## PROMPT:
The records below hold a stretch from the line with "The site spans" through the line with "In simulations of"; return exactly those lines, ends included, and nothing more.

━━━━

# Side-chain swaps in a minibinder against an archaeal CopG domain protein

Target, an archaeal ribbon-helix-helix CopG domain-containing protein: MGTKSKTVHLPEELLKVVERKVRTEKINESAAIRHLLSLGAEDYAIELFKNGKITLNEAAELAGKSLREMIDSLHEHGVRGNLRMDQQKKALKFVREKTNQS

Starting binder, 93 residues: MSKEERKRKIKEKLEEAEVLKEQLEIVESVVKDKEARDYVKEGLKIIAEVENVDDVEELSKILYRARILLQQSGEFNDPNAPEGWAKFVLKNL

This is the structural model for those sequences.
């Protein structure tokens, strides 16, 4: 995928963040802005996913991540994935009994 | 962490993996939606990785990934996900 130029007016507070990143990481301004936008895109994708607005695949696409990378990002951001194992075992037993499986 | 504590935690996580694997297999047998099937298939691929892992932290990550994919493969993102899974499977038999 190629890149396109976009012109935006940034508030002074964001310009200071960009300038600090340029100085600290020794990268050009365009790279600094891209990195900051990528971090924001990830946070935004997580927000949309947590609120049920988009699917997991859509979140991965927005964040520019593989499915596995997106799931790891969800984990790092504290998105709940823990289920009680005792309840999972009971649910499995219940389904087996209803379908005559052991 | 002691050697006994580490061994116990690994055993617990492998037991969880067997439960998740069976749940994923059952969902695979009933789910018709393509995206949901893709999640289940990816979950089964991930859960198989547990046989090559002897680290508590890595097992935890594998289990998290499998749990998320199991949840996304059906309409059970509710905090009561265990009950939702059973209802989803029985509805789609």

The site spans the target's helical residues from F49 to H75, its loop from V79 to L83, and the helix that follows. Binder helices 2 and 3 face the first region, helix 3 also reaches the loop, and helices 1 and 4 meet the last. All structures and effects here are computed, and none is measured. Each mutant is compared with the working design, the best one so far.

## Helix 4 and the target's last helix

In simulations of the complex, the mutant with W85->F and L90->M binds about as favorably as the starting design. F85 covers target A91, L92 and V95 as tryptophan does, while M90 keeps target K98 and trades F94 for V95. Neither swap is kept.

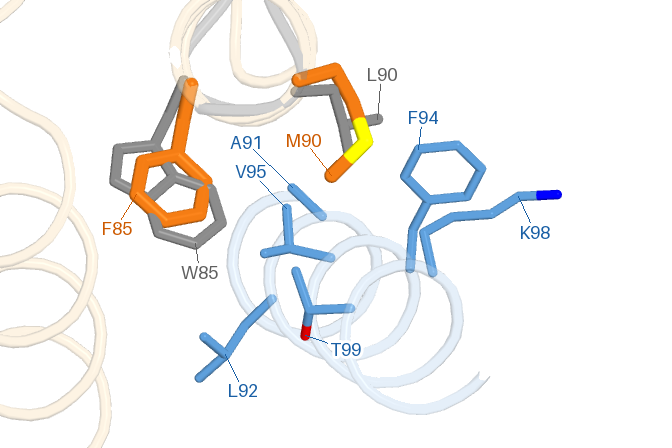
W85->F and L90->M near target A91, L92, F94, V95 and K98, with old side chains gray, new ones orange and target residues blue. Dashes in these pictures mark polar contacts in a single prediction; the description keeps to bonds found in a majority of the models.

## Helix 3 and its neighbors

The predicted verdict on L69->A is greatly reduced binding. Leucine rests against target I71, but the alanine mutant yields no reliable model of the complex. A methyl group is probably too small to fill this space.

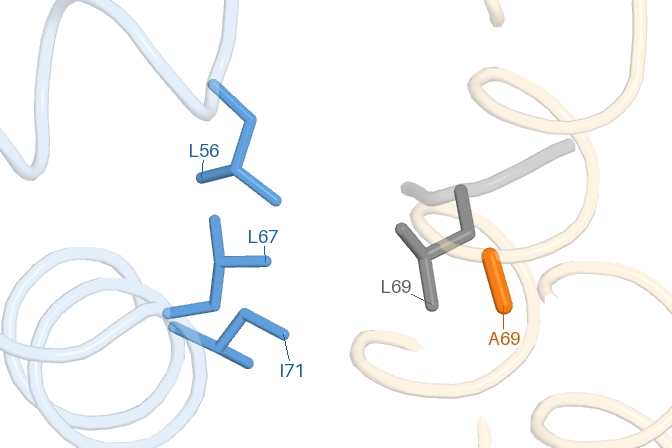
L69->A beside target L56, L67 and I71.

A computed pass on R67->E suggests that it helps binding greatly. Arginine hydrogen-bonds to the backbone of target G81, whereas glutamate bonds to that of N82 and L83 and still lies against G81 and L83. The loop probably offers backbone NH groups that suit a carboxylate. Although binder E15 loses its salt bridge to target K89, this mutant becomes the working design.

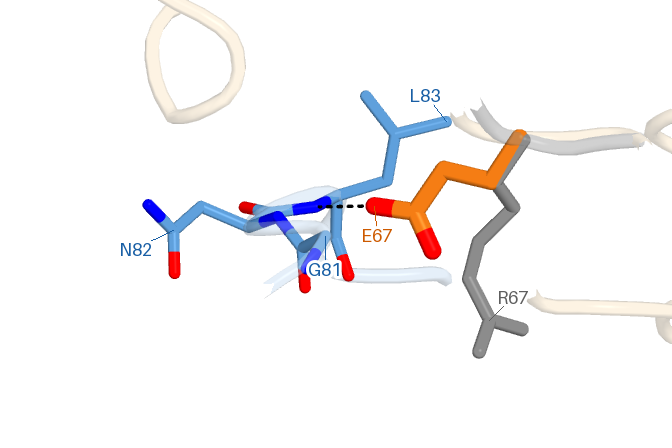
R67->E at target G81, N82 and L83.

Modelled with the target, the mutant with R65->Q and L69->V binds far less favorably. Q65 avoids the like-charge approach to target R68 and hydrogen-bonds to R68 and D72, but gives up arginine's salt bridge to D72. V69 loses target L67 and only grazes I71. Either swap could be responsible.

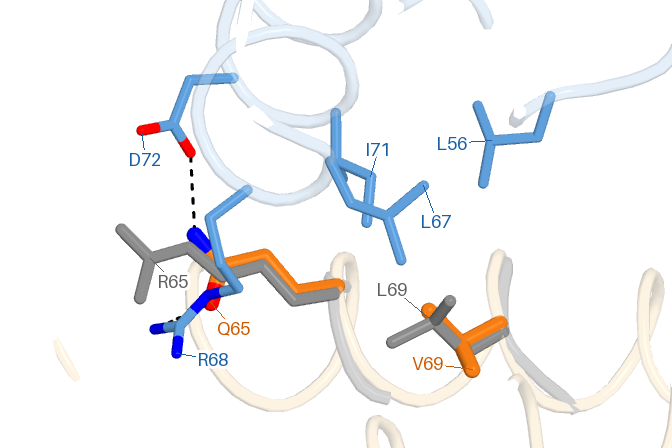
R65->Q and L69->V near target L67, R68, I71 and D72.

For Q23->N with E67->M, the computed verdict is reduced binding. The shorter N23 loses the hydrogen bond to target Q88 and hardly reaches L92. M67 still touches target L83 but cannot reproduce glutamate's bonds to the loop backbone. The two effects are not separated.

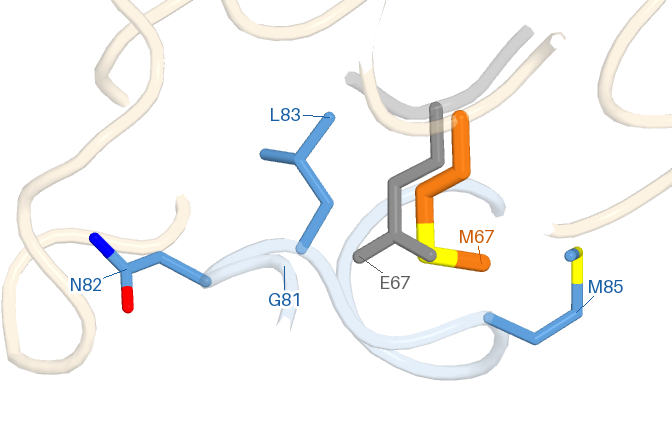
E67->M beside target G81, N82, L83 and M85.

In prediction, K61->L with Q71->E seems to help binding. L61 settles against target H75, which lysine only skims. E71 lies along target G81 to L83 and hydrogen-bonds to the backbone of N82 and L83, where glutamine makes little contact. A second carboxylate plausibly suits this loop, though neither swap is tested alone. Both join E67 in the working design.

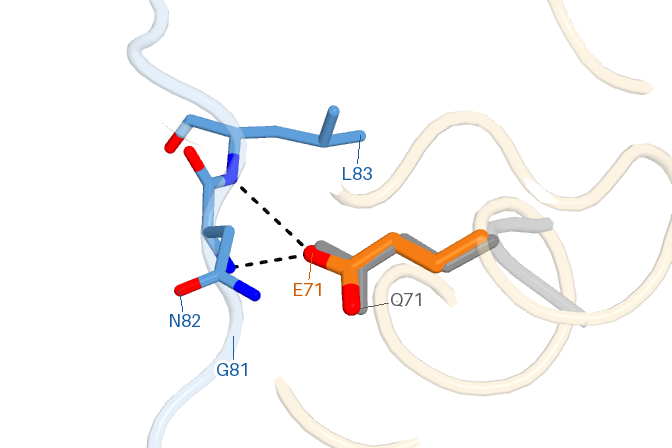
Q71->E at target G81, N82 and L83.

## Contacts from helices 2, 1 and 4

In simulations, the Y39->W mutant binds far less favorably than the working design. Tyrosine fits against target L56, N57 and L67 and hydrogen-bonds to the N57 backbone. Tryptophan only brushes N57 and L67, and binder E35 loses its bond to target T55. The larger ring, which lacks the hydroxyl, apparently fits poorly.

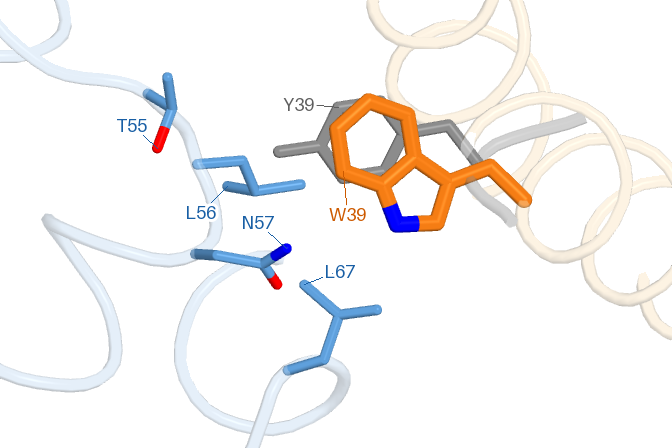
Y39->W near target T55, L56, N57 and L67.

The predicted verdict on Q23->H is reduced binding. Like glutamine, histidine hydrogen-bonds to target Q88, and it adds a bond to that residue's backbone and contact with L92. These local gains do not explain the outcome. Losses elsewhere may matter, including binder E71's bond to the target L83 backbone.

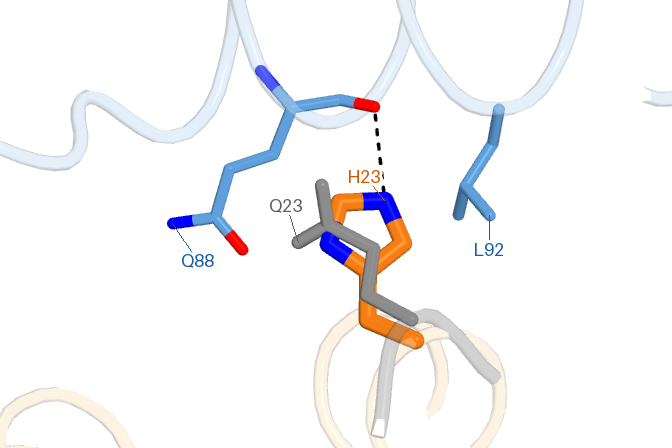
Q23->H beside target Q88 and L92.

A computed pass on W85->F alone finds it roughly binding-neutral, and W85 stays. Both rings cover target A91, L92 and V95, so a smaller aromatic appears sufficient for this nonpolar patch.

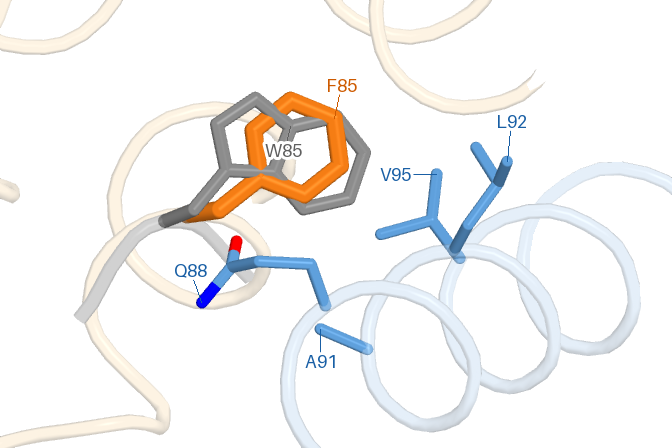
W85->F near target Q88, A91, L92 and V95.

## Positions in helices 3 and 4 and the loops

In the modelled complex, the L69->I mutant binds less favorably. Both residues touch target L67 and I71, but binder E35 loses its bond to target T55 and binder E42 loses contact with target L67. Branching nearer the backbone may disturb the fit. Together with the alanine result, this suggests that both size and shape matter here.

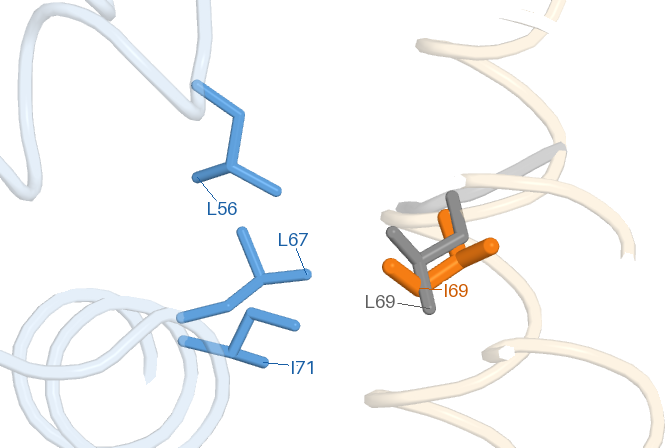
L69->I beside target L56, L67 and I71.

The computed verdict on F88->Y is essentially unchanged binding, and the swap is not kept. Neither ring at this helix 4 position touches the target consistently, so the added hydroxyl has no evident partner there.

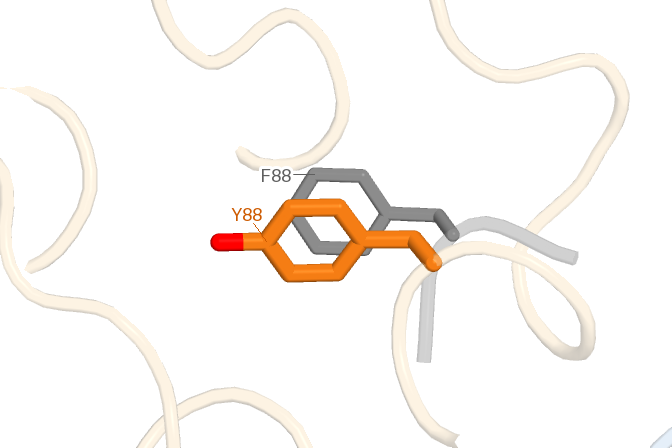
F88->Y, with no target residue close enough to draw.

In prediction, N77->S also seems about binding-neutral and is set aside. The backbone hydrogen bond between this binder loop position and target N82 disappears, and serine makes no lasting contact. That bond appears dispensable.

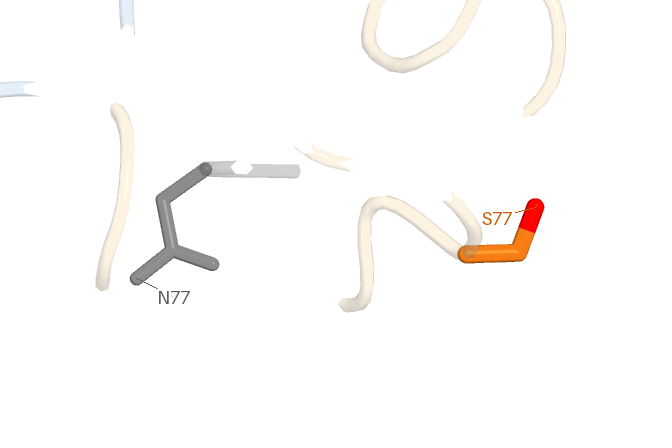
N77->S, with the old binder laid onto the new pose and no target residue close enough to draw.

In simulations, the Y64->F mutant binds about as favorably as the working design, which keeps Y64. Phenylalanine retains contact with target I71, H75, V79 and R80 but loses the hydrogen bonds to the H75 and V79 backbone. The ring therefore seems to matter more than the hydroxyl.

━━━━

## COMPLETED EXERCISE:
The site spans the target's helical residues from F49 to H75, its loop from V79 to L83, and the helix that follows. Binder helices 2 and 3 face the first region, helix 3 also reaches the loop, and helices 1 and 4 meet the last. All structures and effects here are computed, and none is measured. Each mutant is compared with the working design, the best one so far.

## Helix 4 and the target's last helix

In simulations of the complex, the mutant with W85->F and L90->M binds about as favorably as the starting design. F85 covers target A91, L92 and V95 as tryptophan does, while M90 keeps target K98 and trades F94 for V95. Neither swap is kept.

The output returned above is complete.